BRIEF
Pictures must be dropped from the copy of the entries below; all else is returned exactly.

Records from a data collection
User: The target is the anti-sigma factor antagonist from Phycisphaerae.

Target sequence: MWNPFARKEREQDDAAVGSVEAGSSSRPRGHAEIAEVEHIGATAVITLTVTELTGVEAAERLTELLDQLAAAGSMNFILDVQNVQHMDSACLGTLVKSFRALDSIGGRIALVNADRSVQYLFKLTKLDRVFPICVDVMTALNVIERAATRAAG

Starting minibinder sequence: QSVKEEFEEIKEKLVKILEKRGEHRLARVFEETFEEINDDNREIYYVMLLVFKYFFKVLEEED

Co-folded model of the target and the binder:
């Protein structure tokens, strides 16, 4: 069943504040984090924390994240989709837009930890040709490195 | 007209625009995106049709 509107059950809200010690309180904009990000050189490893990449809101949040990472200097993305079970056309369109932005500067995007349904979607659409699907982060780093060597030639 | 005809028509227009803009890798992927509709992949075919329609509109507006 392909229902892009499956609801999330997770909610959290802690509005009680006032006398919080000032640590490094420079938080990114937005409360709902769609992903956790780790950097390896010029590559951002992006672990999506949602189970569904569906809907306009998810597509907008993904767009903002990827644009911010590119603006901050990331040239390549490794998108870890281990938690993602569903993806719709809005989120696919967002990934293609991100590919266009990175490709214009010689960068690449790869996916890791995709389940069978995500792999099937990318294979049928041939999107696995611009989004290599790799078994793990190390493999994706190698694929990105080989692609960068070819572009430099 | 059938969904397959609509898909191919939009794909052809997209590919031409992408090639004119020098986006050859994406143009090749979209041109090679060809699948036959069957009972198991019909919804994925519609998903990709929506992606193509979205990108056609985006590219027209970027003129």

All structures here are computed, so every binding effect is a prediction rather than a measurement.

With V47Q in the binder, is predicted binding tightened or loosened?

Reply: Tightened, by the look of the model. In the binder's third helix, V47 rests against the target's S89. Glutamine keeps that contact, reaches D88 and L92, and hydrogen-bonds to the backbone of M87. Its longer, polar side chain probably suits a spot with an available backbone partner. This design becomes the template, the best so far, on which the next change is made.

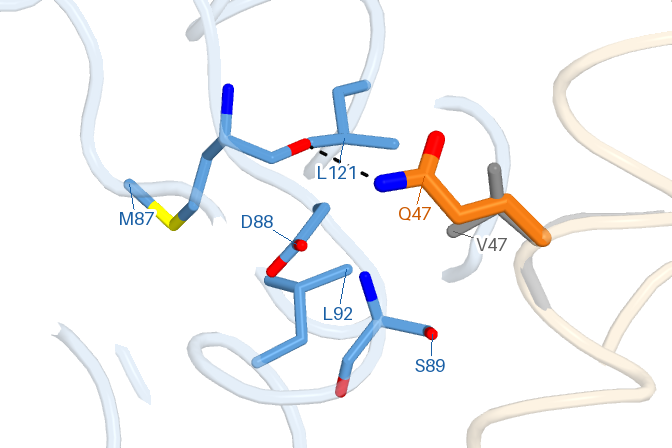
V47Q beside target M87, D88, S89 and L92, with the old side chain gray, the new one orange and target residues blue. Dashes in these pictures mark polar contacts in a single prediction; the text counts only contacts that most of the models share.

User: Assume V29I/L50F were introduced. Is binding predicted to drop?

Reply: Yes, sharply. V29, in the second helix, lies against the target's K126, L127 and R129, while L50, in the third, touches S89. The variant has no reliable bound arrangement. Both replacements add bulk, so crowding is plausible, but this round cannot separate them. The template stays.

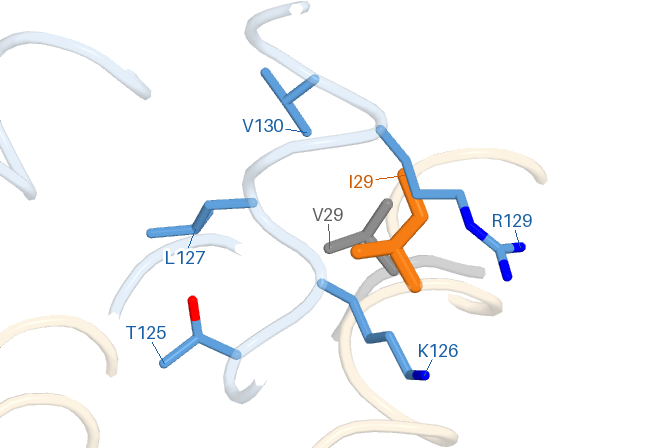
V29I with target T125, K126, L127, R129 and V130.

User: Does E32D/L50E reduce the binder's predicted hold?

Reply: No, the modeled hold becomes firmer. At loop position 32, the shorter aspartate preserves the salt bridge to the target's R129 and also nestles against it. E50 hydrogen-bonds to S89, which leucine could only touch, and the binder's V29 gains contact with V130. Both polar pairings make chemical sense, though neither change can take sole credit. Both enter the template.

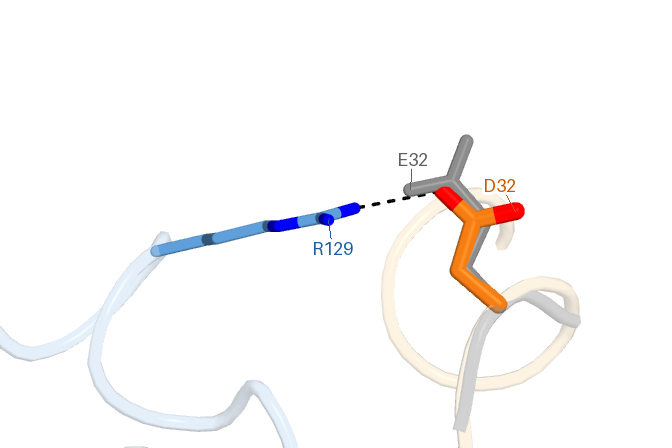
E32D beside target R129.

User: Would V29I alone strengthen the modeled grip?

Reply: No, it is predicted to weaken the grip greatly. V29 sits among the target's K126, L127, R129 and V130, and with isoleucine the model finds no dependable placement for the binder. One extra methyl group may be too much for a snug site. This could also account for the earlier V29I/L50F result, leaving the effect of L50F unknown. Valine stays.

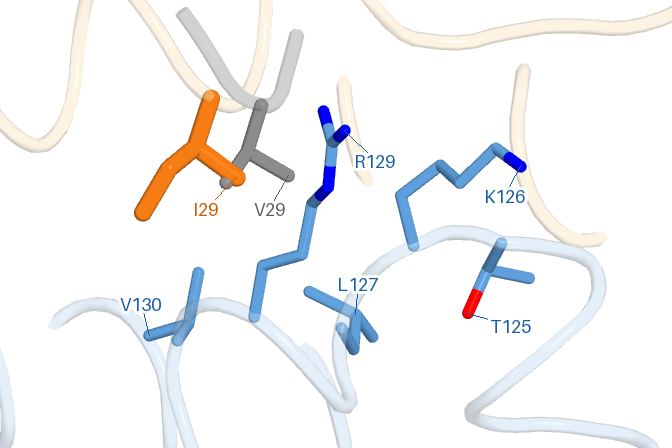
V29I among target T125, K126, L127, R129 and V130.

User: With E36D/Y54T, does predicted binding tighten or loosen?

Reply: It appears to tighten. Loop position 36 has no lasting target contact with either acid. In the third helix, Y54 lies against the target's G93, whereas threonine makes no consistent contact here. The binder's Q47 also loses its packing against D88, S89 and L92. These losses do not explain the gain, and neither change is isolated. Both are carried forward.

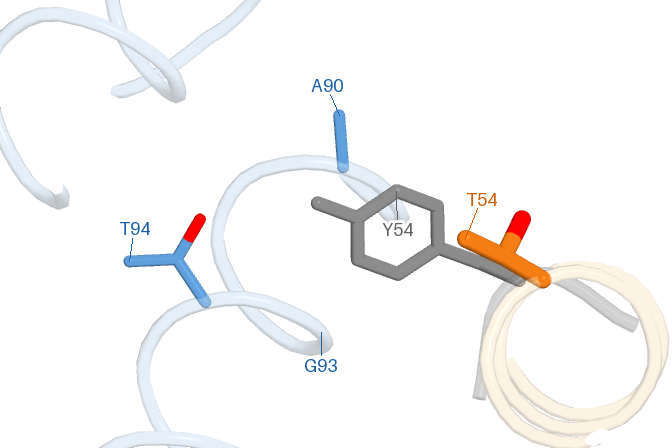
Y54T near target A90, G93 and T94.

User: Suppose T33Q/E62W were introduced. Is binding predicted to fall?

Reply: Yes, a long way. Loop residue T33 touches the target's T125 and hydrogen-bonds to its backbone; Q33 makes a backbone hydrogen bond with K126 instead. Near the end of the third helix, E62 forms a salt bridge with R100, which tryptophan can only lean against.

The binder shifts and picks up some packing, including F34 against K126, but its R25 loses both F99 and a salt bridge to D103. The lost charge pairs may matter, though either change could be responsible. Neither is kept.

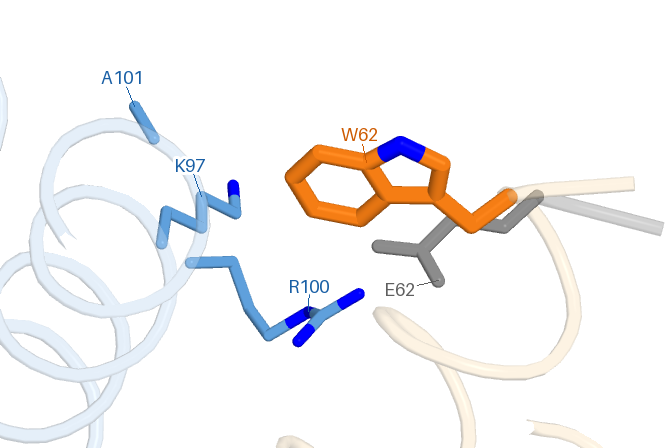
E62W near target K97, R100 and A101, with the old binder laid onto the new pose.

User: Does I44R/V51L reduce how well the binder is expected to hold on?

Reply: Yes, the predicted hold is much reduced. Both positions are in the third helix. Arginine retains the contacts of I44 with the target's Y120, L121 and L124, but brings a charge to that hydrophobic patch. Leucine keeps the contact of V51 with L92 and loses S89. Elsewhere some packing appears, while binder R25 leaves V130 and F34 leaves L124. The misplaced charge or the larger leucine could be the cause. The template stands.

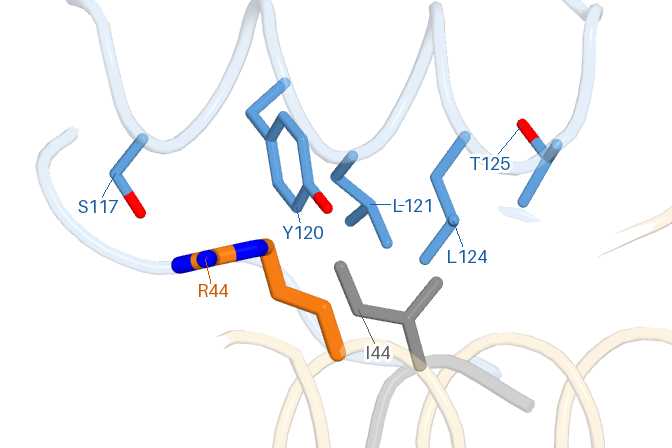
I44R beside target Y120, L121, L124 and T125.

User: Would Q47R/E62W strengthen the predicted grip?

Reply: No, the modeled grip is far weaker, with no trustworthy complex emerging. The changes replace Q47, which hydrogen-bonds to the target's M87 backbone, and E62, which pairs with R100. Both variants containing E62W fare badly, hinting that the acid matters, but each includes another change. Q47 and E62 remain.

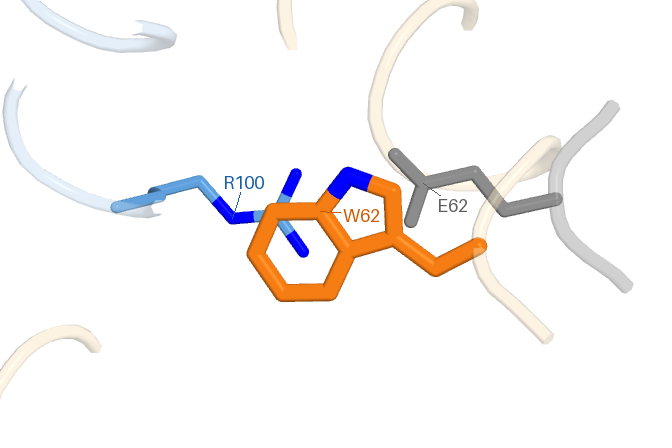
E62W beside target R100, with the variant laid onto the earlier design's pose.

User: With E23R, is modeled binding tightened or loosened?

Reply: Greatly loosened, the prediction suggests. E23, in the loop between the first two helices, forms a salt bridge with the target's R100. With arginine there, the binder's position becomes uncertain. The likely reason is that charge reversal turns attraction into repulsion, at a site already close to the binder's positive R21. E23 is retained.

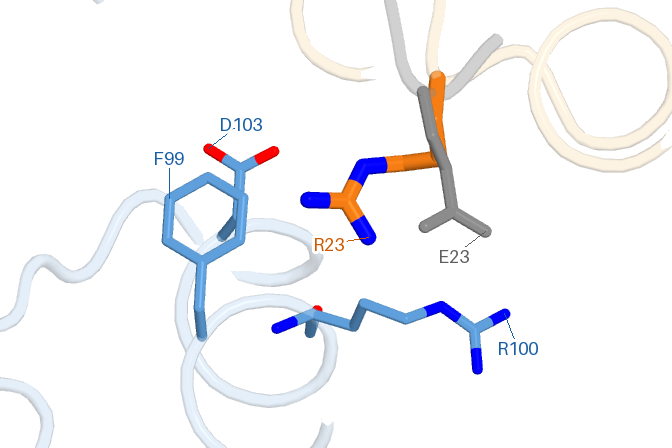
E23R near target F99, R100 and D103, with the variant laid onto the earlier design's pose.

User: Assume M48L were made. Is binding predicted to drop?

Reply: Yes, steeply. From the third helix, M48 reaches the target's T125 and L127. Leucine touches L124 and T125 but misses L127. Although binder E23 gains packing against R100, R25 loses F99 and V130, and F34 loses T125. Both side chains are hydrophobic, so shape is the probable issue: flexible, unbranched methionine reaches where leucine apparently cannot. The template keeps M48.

ANSWER SPACE
User: The target is the anti-sigma factor antagonist from Phycisphaerae.

Target sequence: MWNPFARKEREQDDAAVGSVEAGSSSRPRGHAEIAEVEHIGATAVITLTVTELTGVEAAERLTELLDQLAAAGSMNFILDVQNVQHMDSACLGTLVKSFRALDSIGGRIALVNADRSVQYLFKLTKLDRVFPICVDVMTALNVIERAATRAAG

Starting minibinder sequence: QSVKEEFEEIKEKLVKILEKRGEHRLARVFEETFEEINDDNREIYYVMLLVFKYFFKVLEEED

Co-folded model of the target and the binder:
């Protein structure tokens, strides 16, 4: 069943504040984090924390994240989709837009930890040709490195 | 007209625009995106049709 509107059950809200010690309180904009990000050189490893990449809101949040990472200097993305079970056309369109932005500067995007349904979607659409699907982060780093060597030639 | 005809028509227009803009890798992927509709992949075919329609509109507006 392909229902892009499956609801999330997770909610959290802690509005009680006032006398919080000032640590490094420079938080990114937005409360709902769609992903956790780790950097390896010029590559951002992006672990999506949602189970569904569906809907306009998810597509907008993904767009903002990827644009911010590119603006901050990331040239390549490794998108870890281990938690993602569903993806719709809005989120696919967002990934293609991100590919266009990175490709214009010689960068690449790869996916890791995709389940069978995500792999099937990318294979049928041939999107696995611009989004290599790799078994793990190390493999994706190698694929990105080989692609960068070819572009430099 | 059938969904397959609509898909191919939009794909052809997209590919031409992408090639004119020098986006050859994406143009090749979209041109090679060809699948036959069957009972198991019909919804994925519609998903990709929506992606193509979205990108056609985006590219027209970027003129």

All structures here are computed, so every binding effect is a prediction rather than a measurement.

With V47Q in the binder, is predicted binding tightened or loosened?

Reply: Tightened, by the look of the model. In the binder's third helix, V47 rests against the target's S89. Glutamine keeps that contact, reaches D88 and L92, and hydrogen-bonds to the backbone of M87. Its longer, polar side chain probably suits a spot with an available backbone partner. This design becomes the template, the best so far, on which the next change is made.

V47Q beside target M87, D88, S89 and L92, with the old side chain gray, the new one orange and target residues blue. Dashes in these pictures mark polar contacts in a single prediction; the text counts only contacts that most of the models share.

User: Assume V29I/L50F were introduced. Is binding predicted to drop?

Reply: Yes, sharply. V29, in the second helix, lies against the target's K126, L127 and R129, while L50, in the third, touches S89. The variant has no reliable bound arrangement. Both replacements add bulk, so crowding is plausible, but this round cannot separate them. The template stays.

V29I with target T125, K126, L127, R129 and V130.

User: Does E32D/L50E reduce the binder's predicted hold?

Reply: No, the modeled hold becomes firmer. At loop position 32, the shorter aspartate preserves the salt bridge to the target's R129 and also nestles against it. E50 hydrogen-bonds to S89, which leucine could only touch, and the binder's V29 gains contact with V130. Both polar pairings make chemical sense, though neither change can take sole credit. Both enter the template.

E32D beside target R129.

User: Would V29I alone strengthen the modeled grip?

Reply: No, it is predicted to weaken the grip greatly. V29 sits among the target's K126, L127, R129 and V130, and with isoleucine the model finds no dependable placement for the binder. One extra methyl group may be too much for a snug site. This could also account for the earlier V29I/L50F result, leaving the effect of L50F unknown. Valine stays.

V29I among target T125, K126, L127, R129 and V130.

User: With E36D/Y54T, does predicted binding tighten or loosen?

Reply: It appears to tighten. Loop position 36 has no lasting target contact with either acid. In the third helix, Y54 lies against the target's G93, whereas threonine makes no consistent contact here. The binder's Q47 also loses its packing against D88, S89 and L92. These losses do not explain the gain, and neither change is isolated. Both are carried forward.

Y54T near target A90, G93 and T94.

User: Suppose T33Q/E62W were introduced. Is binding predicted to fall?

Reply: Yes, a long way. Loop residue T33 touches the target's T125 and hydrogen-bonds to its backbone; Q33 makes a backbone hydrogen bond with K126 instead. Near the end of the third helix, E62 forms a salt bridge with R100, which tryptophan can only lean against.

The binder shifts and picks up some packing, including F34 against K126, but its R25 loses both F99 and a salt bridge to D103. The lost charge pairs may matter, though either change could be responsible. Neither is kept.

E62W near target K97, R100 and A101, with the old binder laid onto the new pose.

User: Does I44R/V51L reduce how well the binder is expected to hold on?

Reply: Yes, the predicted hold is much reduced. Both positions are in the third helix. Arginine retains the contacts of I44 with the target's Y120, L121 and L124, but brings a charge to that hydrophobic patch. Leucine keeps the contact of V51 with L92 and loses S89. Elsewhere some packing appears, while binder R25 leaves V130 and F34 leaves L124. The misplaced charge or the larger leucine could be the cause. The template stands.

I44R beside target Y120, L121, L124 and T125.

User: Would Q47R/E62W strengthen the predicted grip?

Reply: No, the modeled grip is far weaker, with no trustworthy complex emerging. The changes replace Q47, which hydrogen-bonds to the target's M87 backbone, and E62, which pairs with R100. Both variants containing E62W fare badly, hinting that the acid matters, but each includes another change. Q47 and E62 remain.

E62W beside target R100, with the variant laid onto the earlier design's pose.

User: With E23R, is modeled binding tightened or loosened?

Reply: Greatly loosened, the prediction suggests. E23, in the loop between the first two helices, forms a salt bridge with the target's R100. With arginine there, the binder's position becomes uncertain. The likely reason is that charge reversal turns attraction into repulsion, at a site already close to the binder's positive R21. E23 is retained.

E23R near target F99, R100 and D103, with the variant laid onto the earlier design's pose.

User: Assume M48L were made. Is binding predicted to drop?

Reply: Yes, steeply. From the third helix, M48 reaches the target's T125 and L127. Leucine touches L124 and T125 but misses L127. Although binder E23 gains packing against R100, R25 loses F99 and V130, and F34 loses T125. Both side chains are hydrophobic, so shape is the probable issue: flexible, unbranched methionine reaches where leucine apparently cannot. The template keeps M48.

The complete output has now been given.